In the UK, in several cases it worked on the underwriting side for clients that were  in the bidding process for non-performing loan book trades. Solutus is only chasing new issuance selectively. Says Bannister: “The primary servicing side today is an economies of scale business with a big administrative function, rather than having an actively engaged servicer with in-depth knowledge of the loan and the real estate.

“We don’t think this is what primary servicing should be about, but servicers over the years have priced the market down in primary servicing to a level where we don’t believe the best job can be done. “As a business, we want to maintain profitability and provide a good service, and primary servicing can be profitable if you have volume and a client who understands the need to have an engaged primary servicer.”

Hatfield Philips: CMBS giant must diversify

Hatfield Philips International is Europe’s  dominant third-party CMBS primary and special servicer in terms of market share, with around €18.5bn of mandates. According to rating agency Moody’s, the company was special servicer on 48.5% of all CMBS in special servicing at the end of November 2013, which still represents plenty of profitable work – for the time being.

However, this means that in Hatfield Philips’ case, the key issue facing all loan servicers of how to develop their businesses away from CMBS is writ especially large. The servicer has had mixed fortunes over the past 12 months: while some loans have been successfully paid off, it also lost existing loans to newcomer Mount Street, after investor Lone Star and other note-holders transferred the mandates from Windermere XIV.
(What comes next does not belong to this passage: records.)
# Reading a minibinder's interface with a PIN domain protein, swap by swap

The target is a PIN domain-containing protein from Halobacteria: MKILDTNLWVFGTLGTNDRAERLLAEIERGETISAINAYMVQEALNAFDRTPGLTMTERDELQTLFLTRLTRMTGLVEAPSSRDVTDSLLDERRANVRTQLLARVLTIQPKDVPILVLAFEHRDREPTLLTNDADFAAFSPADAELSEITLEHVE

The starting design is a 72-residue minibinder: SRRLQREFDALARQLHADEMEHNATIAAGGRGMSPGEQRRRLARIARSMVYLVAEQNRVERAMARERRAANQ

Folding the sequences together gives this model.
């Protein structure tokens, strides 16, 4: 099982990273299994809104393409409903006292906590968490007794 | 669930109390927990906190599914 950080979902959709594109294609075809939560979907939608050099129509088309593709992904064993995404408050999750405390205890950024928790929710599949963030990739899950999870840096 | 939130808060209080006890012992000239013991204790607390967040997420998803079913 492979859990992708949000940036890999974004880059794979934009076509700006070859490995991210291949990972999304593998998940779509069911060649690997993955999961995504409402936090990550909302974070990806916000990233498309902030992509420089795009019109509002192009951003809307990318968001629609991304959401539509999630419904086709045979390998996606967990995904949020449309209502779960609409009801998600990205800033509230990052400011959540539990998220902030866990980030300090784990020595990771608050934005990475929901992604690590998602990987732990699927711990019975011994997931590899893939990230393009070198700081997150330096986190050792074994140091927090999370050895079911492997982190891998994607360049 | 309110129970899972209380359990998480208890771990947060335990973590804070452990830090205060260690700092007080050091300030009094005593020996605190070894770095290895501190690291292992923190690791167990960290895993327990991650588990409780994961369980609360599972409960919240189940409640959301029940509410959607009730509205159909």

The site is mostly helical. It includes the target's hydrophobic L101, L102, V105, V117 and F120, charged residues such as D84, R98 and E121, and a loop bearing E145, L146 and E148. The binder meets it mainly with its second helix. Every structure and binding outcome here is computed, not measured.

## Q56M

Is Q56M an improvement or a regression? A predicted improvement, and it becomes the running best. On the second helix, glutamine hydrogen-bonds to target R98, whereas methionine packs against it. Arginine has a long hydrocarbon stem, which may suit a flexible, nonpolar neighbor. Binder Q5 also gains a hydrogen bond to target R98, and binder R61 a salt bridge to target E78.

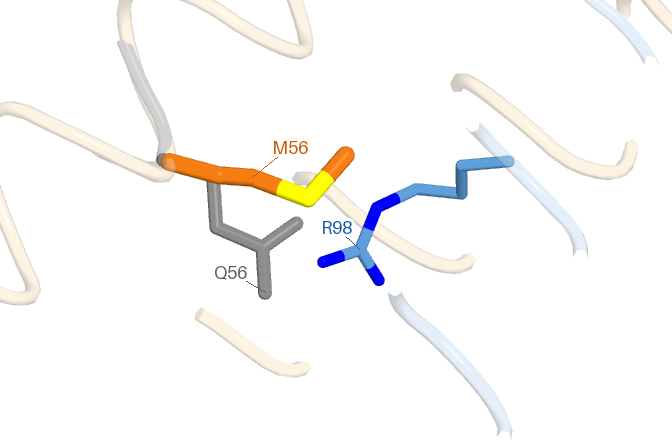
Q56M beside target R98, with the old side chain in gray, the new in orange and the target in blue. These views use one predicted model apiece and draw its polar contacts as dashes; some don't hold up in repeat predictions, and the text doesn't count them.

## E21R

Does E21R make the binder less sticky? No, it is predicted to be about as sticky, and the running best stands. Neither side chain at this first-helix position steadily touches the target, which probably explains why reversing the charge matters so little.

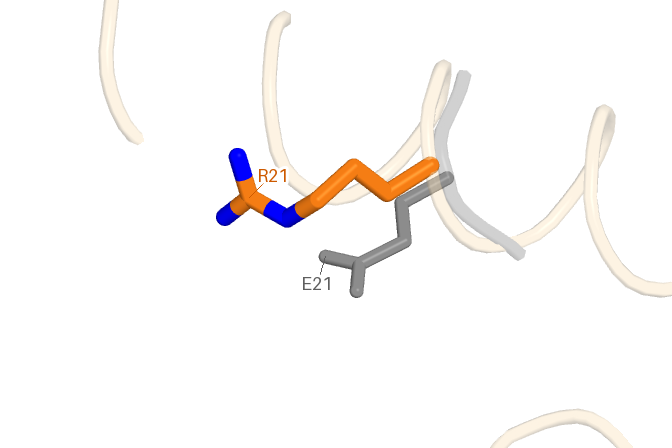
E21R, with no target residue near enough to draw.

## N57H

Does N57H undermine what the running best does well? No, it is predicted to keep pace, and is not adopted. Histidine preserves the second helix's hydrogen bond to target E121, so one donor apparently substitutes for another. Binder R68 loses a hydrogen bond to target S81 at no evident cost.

The first transfer, of the SISU loan, which was in special servicing, took place last summer, but only after Hatfield Philips initially refused to recognise a termination notice from Lone Star, questioning the preconditions for its replacement. The servicer cited the transfer condition that the original rating agencies of the deal must give rating agency confirmations (RACs) that the replacement would not adversely affect the ratings for the notes. However, Fitch had stopped providing such confirmations.

This month, noteholders voted to transfer  the other three remaining Windermere XIV loans to Mount Street, including those in primary servicing – the first time this has happened. Hatfield Philips has also been seen in the market as a business with no figurehead that has been drifting. Matthias Schlüter held the fort as managing director on the operations side, following the departure of Clarence Dixon to CBRE Loan Servicing.

Last April, the company changed hands when Starwood Property Trust bought the company’s US parent, LNR Partners, for $1.05bn from Cerberus, Oaktree and i-star – about a quarter of the price the sellers had paid seven or so years earlier.